[[ Source material, beginning ]]

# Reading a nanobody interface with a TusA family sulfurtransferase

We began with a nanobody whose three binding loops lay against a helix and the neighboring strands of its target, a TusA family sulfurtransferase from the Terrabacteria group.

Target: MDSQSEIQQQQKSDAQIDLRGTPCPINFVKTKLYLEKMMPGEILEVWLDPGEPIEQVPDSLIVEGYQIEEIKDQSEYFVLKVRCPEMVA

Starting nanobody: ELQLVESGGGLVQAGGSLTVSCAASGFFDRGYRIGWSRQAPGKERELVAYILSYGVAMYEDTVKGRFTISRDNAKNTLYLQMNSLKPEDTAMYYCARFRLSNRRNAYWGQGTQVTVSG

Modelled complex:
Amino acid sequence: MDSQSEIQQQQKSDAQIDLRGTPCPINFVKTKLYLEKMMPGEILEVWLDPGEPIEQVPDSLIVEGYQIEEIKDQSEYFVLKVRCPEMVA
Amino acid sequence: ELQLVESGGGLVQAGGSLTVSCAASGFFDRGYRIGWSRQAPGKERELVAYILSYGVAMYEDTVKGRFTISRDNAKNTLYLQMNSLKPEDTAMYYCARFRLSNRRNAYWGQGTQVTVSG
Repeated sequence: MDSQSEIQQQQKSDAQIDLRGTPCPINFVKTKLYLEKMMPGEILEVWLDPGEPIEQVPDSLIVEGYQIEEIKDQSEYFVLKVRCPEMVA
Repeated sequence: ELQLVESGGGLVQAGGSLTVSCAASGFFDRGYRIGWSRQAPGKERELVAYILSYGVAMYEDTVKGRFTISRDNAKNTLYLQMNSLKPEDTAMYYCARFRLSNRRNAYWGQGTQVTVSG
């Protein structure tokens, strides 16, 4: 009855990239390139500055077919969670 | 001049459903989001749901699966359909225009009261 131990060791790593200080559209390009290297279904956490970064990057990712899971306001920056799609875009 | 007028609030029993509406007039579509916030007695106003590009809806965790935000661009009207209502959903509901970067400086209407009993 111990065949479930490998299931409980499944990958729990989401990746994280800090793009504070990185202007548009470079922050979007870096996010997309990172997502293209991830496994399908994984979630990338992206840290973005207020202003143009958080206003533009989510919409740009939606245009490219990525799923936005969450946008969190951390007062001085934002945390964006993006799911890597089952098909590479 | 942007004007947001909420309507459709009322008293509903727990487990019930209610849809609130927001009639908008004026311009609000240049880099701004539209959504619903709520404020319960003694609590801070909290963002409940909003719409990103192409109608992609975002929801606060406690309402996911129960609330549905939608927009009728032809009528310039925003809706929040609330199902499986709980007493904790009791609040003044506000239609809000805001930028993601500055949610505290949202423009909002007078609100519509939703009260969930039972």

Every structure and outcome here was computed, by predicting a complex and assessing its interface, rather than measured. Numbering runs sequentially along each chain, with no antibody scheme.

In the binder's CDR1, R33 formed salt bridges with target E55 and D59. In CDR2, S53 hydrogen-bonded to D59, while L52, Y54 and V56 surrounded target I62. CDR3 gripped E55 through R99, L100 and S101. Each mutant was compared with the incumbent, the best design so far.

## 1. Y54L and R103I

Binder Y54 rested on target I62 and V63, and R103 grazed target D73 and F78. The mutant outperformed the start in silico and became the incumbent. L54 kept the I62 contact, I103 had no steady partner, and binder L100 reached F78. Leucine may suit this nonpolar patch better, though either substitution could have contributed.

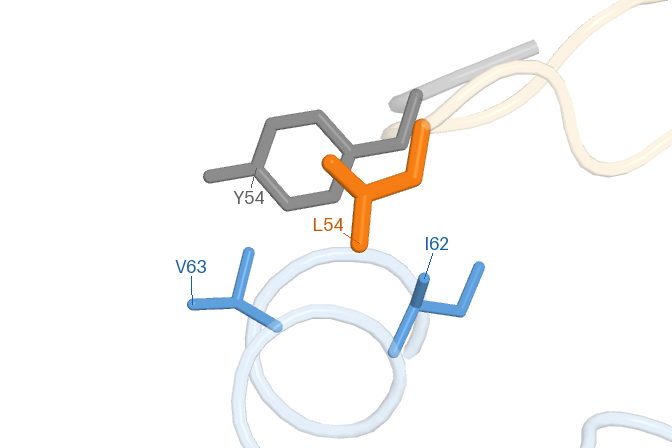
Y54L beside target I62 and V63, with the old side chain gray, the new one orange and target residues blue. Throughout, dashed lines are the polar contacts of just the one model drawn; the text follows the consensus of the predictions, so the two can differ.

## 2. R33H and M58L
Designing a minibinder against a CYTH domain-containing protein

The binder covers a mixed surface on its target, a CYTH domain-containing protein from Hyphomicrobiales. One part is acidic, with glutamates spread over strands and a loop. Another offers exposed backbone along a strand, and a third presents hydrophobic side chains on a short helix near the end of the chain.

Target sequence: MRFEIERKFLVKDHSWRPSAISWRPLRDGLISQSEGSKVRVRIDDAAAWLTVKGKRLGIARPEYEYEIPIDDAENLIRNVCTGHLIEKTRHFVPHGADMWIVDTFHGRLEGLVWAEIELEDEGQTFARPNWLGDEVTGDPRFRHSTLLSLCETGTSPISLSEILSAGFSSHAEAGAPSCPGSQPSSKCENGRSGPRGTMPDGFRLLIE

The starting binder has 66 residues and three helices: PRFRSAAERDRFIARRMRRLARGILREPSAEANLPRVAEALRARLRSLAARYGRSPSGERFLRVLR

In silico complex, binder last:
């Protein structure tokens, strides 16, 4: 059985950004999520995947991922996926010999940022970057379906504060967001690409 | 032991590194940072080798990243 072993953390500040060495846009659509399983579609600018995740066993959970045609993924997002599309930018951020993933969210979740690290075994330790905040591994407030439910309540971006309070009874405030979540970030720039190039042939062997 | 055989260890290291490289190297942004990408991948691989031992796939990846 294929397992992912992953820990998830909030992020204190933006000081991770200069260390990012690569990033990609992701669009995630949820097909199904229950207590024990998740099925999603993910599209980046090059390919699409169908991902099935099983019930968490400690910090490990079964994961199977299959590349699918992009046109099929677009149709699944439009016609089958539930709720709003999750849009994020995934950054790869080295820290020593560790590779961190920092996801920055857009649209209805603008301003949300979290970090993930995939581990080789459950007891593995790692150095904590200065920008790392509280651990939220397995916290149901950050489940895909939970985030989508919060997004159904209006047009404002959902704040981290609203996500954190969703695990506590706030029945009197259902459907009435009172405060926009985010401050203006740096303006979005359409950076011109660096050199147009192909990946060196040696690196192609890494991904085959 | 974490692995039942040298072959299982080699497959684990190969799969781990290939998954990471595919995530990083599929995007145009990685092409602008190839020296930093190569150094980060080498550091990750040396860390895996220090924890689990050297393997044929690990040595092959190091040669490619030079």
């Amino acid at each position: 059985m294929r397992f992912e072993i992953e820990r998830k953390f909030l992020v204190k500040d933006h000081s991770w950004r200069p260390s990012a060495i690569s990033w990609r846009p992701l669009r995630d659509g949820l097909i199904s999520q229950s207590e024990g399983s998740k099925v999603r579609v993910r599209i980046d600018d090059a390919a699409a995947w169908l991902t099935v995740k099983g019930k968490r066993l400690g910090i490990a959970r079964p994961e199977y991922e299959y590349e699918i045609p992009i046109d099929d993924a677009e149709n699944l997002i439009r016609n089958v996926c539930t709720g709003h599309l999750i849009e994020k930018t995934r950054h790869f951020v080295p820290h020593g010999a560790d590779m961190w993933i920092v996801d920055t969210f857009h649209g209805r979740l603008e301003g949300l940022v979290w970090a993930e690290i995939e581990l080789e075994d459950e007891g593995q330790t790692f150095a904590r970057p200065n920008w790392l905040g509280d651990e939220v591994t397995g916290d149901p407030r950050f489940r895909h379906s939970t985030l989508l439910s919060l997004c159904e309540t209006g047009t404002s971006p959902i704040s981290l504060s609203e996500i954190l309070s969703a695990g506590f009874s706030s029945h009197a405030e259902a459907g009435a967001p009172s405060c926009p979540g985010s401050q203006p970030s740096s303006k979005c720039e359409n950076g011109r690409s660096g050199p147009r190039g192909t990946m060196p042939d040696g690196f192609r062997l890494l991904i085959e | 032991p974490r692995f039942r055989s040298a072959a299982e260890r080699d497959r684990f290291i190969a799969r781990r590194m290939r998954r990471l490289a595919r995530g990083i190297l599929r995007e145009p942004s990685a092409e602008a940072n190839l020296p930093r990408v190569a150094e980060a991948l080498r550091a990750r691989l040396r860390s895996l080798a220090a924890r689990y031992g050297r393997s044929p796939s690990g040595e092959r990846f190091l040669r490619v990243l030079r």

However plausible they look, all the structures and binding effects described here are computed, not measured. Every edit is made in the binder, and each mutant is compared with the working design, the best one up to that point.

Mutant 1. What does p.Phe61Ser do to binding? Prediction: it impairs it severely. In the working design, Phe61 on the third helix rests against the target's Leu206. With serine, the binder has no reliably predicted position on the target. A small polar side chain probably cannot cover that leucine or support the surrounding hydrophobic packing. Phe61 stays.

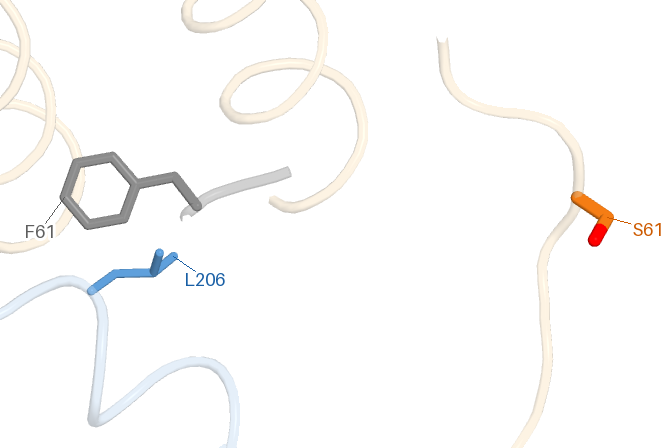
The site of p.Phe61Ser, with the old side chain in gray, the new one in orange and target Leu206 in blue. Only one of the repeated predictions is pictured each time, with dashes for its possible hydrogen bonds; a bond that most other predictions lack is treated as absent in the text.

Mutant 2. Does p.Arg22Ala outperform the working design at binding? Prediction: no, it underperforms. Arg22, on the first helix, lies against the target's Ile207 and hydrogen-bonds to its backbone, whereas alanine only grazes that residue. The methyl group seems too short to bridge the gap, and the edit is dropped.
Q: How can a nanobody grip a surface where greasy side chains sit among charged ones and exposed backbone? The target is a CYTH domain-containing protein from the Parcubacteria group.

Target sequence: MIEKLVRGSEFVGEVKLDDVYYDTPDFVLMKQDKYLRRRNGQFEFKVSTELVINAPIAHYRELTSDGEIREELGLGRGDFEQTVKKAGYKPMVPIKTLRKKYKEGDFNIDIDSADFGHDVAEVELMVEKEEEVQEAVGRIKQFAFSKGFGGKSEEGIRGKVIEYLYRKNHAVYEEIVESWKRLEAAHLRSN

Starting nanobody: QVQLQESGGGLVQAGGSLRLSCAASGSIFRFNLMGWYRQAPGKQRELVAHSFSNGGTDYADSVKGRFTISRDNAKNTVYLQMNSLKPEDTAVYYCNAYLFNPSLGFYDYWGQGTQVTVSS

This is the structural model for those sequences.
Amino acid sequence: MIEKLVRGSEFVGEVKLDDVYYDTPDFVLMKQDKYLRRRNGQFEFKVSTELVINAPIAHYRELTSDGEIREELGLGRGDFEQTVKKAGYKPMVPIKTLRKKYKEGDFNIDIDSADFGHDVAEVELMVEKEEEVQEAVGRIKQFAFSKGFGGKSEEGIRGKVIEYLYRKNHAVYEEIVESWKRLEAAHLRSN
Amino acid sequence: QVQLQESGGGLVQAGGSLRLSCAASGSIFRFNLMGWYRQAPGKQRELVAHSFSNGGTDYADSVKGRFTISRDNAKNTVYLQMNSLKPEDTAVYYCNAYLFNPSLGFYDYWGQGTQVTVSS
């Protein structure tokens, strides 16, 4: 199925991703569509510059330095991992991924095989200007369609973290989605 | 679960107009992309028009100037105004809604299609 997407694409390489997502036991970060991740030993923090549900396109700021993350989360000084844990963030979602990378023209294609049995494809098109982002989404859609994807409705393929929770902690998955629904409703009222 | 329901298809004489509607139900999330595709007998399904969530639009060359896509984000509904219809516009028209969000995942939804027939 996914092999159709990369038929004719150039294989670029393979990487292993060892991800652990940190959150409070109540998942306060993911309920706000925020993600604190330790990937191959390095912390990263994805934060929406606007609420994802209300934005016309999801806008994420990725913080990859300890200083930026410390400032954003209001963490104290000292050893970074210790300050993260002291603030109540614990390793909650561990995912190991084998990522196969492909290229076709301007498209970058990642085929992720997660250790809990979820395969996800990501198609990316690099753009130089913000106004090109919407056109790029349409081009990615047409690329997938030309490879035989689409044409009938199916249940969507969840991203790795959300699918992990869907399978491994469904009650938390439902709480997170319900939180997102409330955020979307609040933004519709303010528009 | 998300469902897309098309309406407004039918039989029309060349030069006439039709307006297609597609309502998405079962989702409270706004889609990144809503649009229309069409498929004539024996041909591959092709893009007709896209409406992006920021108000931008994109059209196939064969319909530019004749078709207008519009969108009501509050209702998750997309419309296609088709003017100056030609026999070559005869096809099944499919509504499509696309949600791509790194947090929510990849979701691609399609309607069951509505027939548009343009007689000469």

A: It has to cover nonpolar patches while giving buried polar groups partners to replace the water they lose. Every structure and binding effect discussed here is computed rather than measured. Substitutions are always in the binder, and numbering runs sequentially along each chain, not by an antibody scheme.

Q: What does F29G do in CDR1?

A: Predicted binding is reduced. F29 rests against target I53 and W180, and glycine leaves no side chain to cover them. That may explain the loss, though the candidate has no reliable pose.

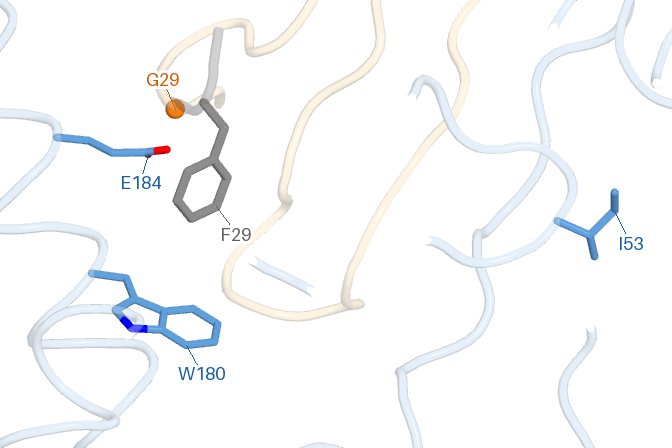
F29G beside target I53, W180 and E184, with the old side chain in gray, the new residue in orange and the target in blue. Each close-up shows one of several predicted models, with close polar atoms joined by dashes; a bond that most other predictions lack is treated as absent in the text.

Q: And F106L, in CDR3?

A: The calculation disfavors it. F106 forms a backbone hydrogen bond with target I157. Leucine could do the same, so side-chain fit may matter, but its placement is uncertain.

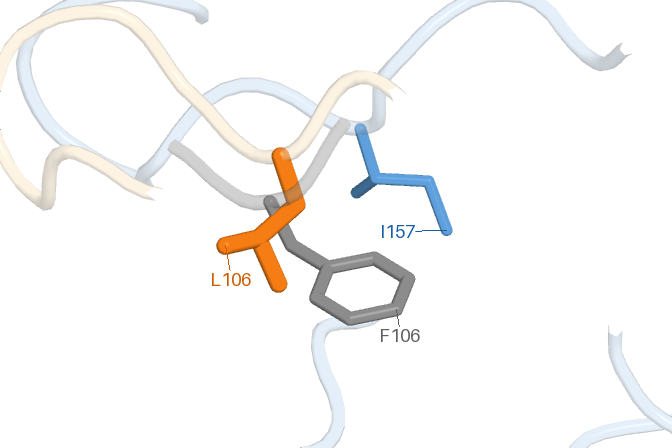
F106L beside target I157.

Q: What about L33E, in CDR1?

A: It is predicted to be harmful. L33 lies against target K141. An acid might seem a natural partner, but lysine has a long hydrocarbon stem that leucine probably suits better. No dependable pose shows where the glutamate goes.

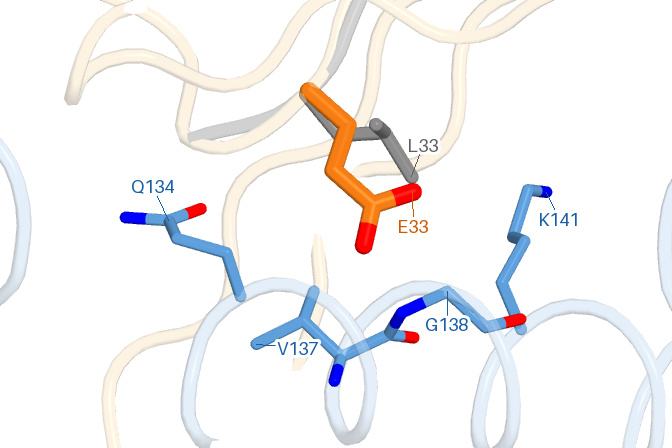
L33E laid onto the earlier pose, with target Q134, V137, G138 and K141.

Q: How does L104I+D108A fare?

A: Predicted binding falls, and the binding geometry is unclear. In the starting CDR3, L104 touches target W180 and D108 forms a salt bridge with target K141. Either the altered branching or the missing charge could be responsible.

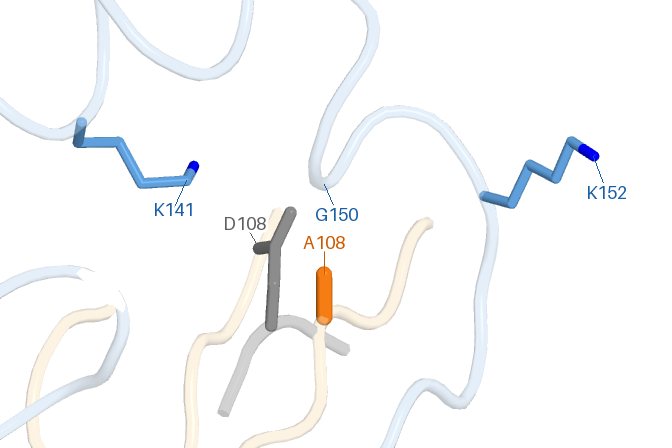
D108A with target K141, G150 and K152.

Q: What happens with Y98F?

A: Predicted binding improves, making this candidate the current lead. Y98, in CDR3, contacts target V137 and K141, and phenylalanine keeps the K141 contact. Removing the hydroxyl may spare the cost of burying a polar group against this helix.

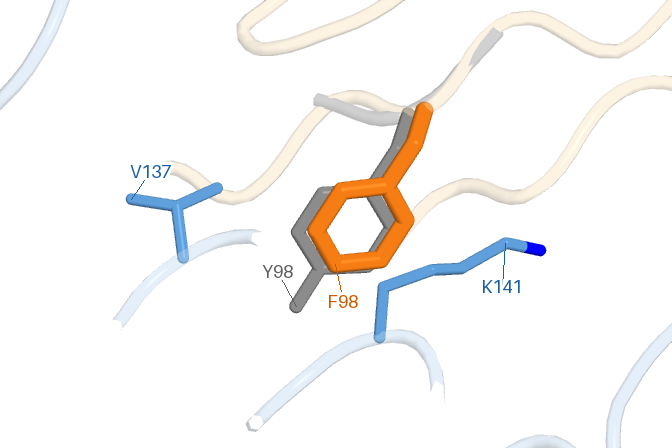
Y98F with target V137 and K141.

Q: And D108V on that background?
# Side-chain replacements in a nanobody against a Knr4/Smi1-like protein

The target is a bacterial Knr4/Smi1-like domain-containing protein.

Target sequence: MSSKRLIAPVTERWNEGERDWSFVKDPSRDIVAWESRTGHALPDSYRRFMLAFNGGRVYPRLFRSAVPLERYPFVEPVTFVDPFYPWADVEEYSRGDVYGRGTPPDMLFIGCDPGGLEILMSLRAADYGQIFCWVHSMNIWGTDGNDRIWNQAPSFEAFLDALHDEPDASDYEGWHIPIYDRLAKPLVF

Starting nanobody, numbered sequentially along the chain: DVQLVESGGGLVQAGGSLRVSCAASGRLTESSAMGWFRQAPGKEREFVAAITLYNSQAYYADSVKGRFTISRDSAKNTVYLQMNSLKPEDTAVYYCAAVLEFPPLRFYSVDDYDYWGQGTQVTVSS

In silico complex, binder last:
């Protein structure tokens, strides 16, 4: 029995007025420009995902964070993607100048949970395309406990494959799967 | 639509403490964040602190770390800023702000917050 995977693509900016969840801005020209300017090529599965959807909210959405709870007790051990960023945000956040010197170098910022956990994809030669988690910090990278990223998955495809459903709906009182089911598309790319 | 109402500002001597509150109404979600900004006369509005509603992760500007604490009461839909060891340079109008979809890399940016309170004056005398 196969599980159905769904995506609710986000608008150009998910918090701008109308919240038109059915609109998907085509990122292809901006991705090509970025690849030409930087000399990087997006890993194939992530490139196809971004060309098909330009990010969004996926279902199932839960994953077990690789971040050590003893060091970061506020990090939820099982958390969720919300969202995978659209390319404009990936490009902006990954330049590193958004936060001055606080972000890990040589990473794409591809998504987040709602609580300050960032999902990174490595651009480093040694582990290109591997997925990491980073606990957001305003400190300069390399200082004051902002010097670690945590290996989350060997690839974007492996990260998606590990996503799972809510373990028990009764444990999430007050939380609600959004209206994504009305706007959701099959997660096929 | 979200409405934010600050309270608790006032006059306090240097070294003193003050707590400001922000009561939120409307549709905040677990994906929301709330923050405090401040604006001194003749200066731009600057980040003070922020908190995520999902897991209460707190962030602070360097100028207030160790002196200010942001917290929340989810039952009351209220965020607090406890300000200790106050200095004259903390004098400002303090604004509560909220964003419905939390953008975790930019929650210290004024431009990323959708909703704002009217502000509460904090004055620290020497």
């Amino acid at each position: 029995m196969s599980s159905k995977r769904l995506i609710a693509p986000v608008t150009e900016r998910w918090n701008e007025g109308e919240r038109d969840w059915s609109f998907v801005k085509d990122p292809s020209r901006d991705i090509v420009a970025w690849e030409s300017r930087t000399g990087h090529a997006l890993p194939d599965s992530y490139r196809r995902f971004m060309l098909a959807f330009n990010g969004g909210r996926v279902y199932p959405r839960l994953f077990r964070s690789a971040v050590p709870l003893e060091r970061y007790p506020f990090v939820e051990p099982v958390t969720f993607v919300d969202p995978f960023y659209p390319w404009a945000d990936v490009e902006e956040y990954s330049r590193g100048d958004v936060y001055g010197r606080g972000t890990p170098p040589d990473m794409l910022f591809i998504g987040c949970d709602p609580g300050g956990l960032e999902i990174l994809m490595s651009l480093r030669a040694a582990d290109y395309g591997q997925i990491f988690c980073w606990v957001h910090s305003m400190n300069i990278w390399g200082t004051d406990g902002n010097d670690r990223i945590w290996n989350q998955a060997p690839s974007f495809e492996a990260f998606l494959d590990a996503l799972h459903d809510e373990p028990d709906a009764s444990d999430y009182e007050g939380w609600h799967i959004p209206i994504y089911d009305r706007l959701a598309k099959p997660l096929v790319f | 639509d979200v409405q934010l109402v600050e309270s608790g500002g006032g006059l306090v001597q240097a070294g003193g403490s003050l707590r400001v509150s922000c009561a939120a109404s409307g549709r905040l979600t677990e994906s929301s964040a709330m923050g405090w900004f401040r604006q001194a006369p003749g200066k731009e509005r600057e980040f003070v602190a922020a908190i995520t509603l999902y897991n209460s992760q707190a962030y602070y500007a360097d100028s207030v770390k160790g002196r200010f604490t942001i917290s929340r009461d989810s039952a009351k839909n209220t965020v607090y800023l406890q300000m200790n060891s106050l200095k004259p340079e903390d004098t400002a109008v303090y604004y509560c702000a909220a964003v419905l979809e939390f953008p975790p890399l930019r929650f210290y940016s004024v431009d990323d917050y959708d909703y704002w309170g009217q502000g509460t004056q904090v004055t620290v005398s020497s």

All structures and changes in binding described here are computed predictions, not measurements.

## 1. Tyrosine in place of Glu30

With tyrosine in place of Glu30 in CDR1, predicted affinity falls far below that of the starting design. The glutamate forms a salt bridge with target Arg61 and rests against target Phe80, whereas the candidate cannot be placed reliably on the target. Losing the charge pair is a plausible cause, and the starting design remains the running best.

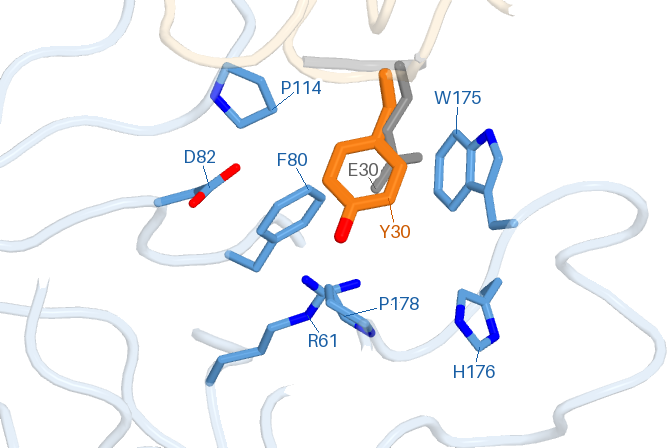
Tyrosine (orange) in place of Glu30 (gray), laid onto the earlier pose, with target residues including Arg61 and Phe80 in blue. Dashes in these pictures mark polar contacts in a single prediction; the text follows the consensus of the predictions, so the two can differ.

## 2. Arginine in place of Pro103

[[ Source material, end ]]

How to complete this task:
Pick out all lines from the data above in which the word "cannot" appears.

Output below:
Mutant 1. What does p.Phe61Ser do to binding? Prediction: it impairs it severely. In the working design, Phe61 on the third helix rests against the target's Leu206. With serine, the binder has no reliably predicted position on the target. A small polar side chain probably cannot cover that leucine or support the surrounding hydrophobic packing. Phe61 stays.
With tyrosine in place of Glu30 in CDR1, predicted affinity falls far below that of the starting design. The glutamate forms a salt bridge with target Arg61 and rests against target Phe80, whereas the candidate cannot be placed reliably on the target. Losing the charge pair is a plausible cause, and the starting design remains the running best.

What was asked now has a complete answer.